Adapted from “Empire of Illusion: The End of Literacy and the Triumph of Spectacle,” available from Nation Books, a member of the Perseus Books Group. Copyright © 2009.
Celebrity worship banishes reality. And this adulation is pervasive. It is dressed up in the language of the Christian Right, which builds around its leaders, people like Pat Robertson or Joel Olsteen, the aura of stardom, fame and celebrity power. These Christian celebrities travel in private jets and limousines. They are surrounded by retinues of bodyguards, have television programs where they cultivate the same false intimacy with the audience, and, like all successful celebrities, amass personal fortunes. The frenzy around political messiahs, or the devotion of millions of women to Oprah Winfrey, is all part of the yearning to see ourselves in those we worship. We seek to be like them. We seek to make them like us. If Jesus and The Purpose Driven Life won’t make us a celebrity, then Tony Robbins or positive psychologists or reality television will. We are waiting for our cue to walk onstage and be admired and envied, to become known and celebrated.
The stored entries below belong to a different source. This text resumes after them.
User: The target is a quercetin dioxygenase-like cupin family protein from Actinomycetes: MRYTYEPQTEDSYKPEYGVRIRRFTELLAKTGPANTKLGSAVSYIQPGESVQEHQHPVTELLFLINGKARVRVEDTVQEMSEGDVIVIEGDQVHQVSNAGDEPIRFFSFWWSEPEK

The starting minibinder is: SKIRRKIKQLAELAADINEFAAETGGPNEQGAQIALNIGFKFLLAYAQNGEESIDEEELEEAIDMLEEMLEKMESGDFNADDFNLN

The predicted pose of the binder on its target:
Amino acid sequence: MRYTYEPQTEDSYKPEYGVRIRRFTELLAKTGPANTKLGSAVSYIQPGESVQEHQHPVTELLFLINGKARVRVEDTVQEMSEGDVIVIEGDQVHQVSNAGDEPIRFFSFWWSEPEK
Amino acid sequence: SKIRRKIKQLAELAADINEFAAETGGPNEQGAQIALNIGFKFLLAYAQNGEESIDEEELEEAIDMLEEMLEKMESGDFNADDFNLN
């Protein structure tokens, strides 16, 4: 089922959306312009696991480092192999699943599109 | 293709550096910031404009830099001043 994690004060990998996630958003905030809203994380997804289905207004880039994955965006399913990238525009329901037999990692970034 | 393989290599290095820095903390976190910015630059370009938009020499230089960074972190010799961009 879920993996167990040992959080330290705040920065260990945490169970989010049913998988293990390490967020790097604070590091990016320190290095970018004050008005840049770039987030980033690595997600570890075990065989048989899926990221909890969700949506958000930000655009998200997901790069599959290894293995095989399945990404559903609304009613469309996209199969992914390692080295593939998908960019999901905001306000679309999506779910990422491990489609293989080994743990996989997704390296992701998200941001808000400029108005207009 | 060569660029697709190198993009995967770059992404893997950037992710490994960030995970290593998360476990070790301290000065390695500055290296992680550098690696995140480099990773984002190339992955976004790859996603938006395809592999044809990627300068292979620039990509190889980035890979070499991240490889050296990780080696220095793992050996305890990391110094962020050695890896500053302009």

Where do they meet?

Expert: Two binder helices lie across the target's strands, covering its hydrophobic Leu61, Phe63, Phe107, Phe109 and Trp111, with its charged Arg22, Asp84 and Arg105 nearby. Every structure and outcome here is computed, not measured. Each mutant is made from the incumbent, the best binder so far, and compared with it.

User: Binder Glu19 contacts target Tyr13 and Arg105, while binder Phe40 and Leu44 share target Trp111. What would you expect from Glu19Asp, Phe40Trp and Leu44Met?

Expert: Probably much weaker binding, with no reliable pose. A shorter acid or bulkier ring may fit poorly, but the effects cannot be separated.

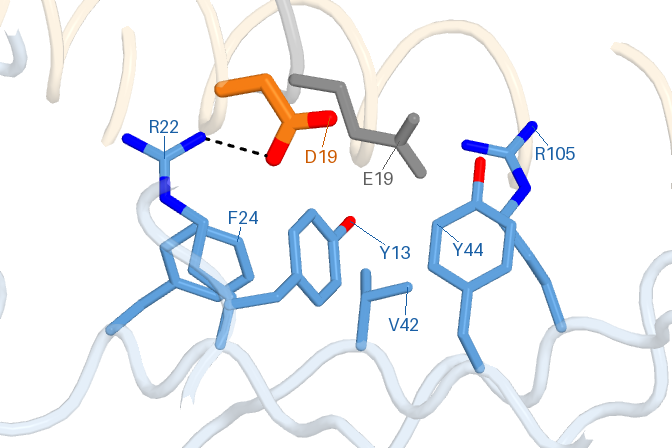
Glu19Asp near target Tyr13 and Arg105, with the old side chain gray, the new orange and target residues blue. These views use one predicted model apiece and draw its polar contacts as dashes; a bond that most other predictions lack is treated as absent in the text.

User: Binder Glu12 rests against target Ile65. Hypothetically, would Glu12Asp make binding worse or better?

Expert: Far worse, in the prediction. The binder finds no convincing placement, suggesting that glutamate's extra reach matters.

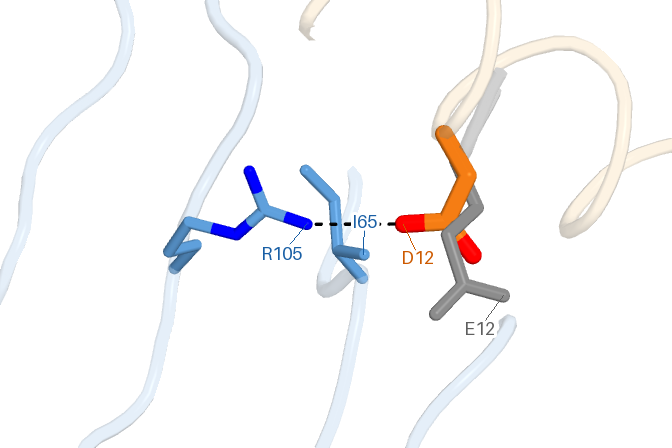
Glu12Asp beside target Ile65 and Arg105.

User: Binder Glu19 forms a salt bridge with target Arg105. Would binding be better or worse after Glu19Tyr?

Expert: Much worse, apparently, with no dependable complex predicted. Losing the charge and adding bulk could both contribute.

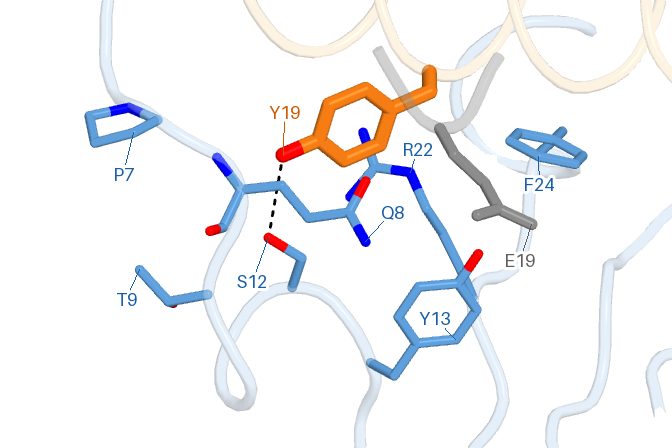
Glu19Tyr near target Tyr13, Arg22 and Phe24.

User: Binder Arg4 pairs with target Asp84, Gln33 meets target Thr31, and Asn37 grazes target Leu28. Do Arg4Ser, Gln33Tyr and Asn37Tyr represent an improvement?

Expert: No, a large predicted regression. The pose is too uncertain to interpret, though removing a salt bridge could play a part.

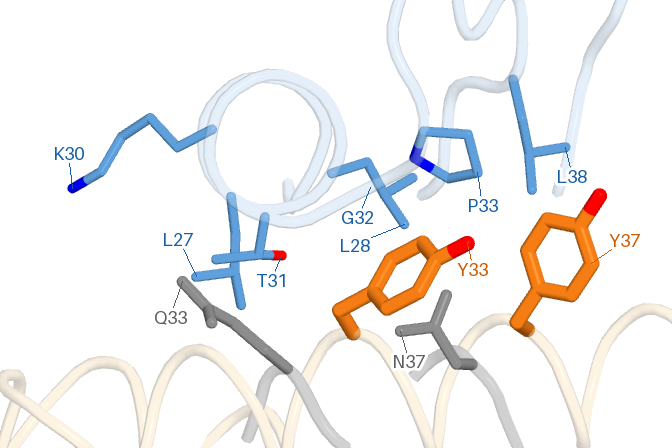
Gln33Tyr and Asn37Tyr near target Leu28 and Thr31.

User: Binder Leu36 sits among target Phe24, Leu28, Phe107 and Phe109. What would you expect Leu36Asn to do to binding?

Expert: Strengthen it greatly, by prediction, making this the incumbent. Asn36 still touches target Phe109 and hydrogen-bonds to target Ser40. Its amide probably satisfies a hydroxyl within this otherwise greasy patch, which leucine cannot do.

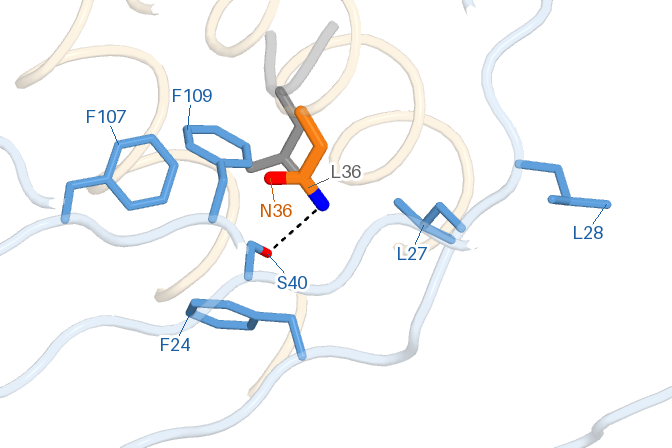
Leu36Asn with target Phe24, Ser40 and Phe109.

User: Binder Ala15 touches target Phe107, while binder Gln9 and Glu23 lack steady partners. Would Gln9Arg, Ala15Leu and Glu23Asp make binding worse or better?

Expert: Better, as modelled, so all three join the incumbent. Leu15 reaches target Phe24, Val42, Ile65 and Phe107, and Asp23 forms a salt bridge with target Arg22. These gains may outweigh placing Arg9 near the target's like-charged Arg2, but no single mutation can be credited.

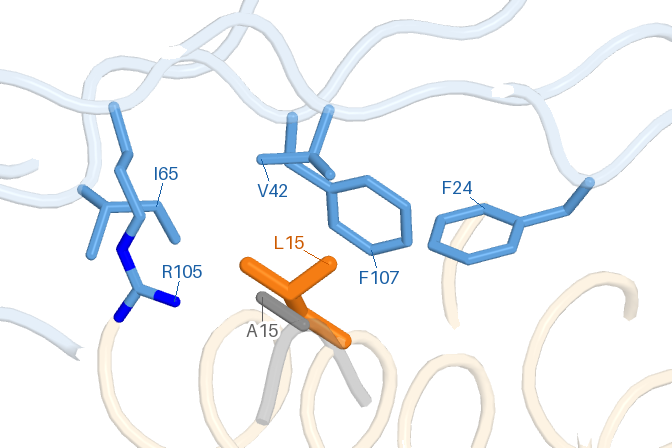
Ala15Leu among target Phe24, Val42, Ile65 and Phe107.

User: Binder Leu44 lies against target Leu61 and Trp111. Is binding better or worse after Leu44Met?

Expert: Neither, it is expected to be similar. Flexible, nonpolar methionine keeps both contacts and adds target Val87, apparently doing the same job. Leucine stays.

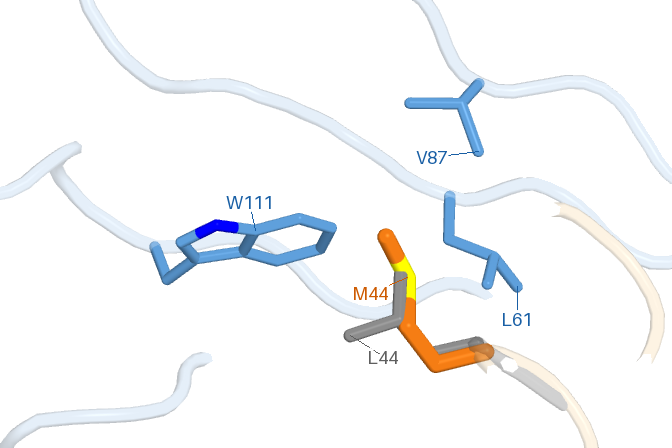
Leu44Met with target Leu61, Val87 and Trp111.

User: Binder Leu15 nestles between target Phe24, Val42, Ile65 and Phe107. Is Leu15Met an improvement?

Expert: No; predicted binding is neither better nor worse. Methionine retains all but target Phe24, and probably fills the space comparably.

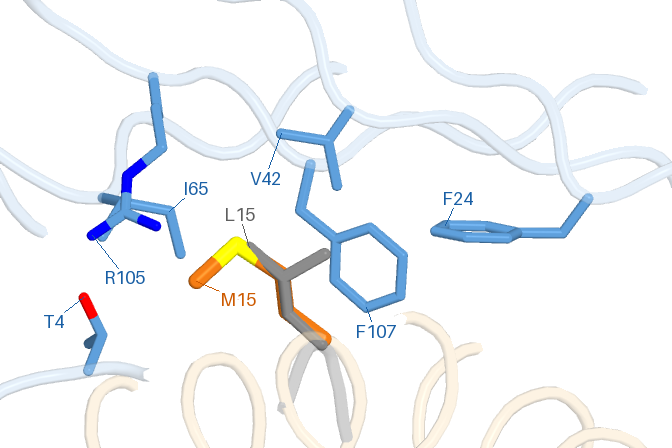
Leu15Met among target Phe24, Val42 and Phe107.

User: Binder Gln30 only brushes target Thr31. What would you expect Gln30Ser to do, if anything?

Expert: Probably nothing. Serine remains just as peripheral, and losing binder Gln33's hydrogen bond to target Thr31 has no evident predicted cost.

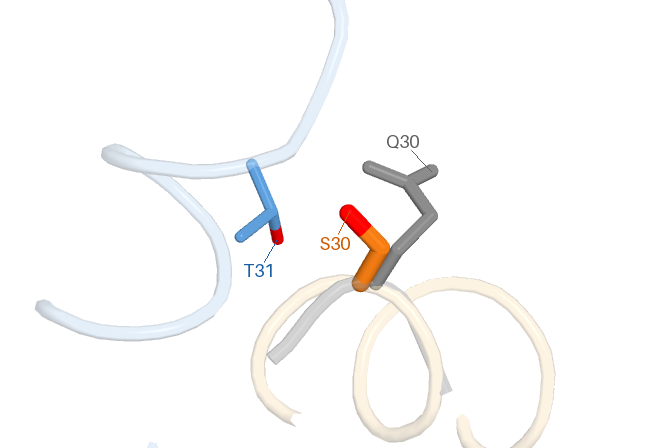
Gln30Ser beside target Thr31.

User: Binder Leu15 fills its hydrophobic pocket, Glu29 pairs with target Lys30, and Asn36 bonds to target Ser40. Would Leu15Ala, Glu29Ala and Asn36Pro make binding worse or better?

“What does the contemporary self want?” asked critic William Deresiewicz:
The camera has created a culture of celebrity; the computer is creating a culture of connectivity. As the two technologies converge —broadband tipping the Web from text to image; social-networking sites spreading the mesh of interconnection ever wider—the two cultures betray a common impulse. Celebrity and connectivity are both ways of becoming known. This is what the contemporary self wants. It wants to be recognized, wants to be connected: It wants to be visible. If not to the millions, on Survivor or Oprah, then to the hundreds, on Twitter or Facebook. This is the quality that validates us, this is how we become real to ourselves—by being seen by others. The great contemporary terror is anonymity. If Lionel Trilling was right, if the property that grounded the self in Romanticism was sincerity, and in modernism was authenticity, then in postmodernism it is visibility.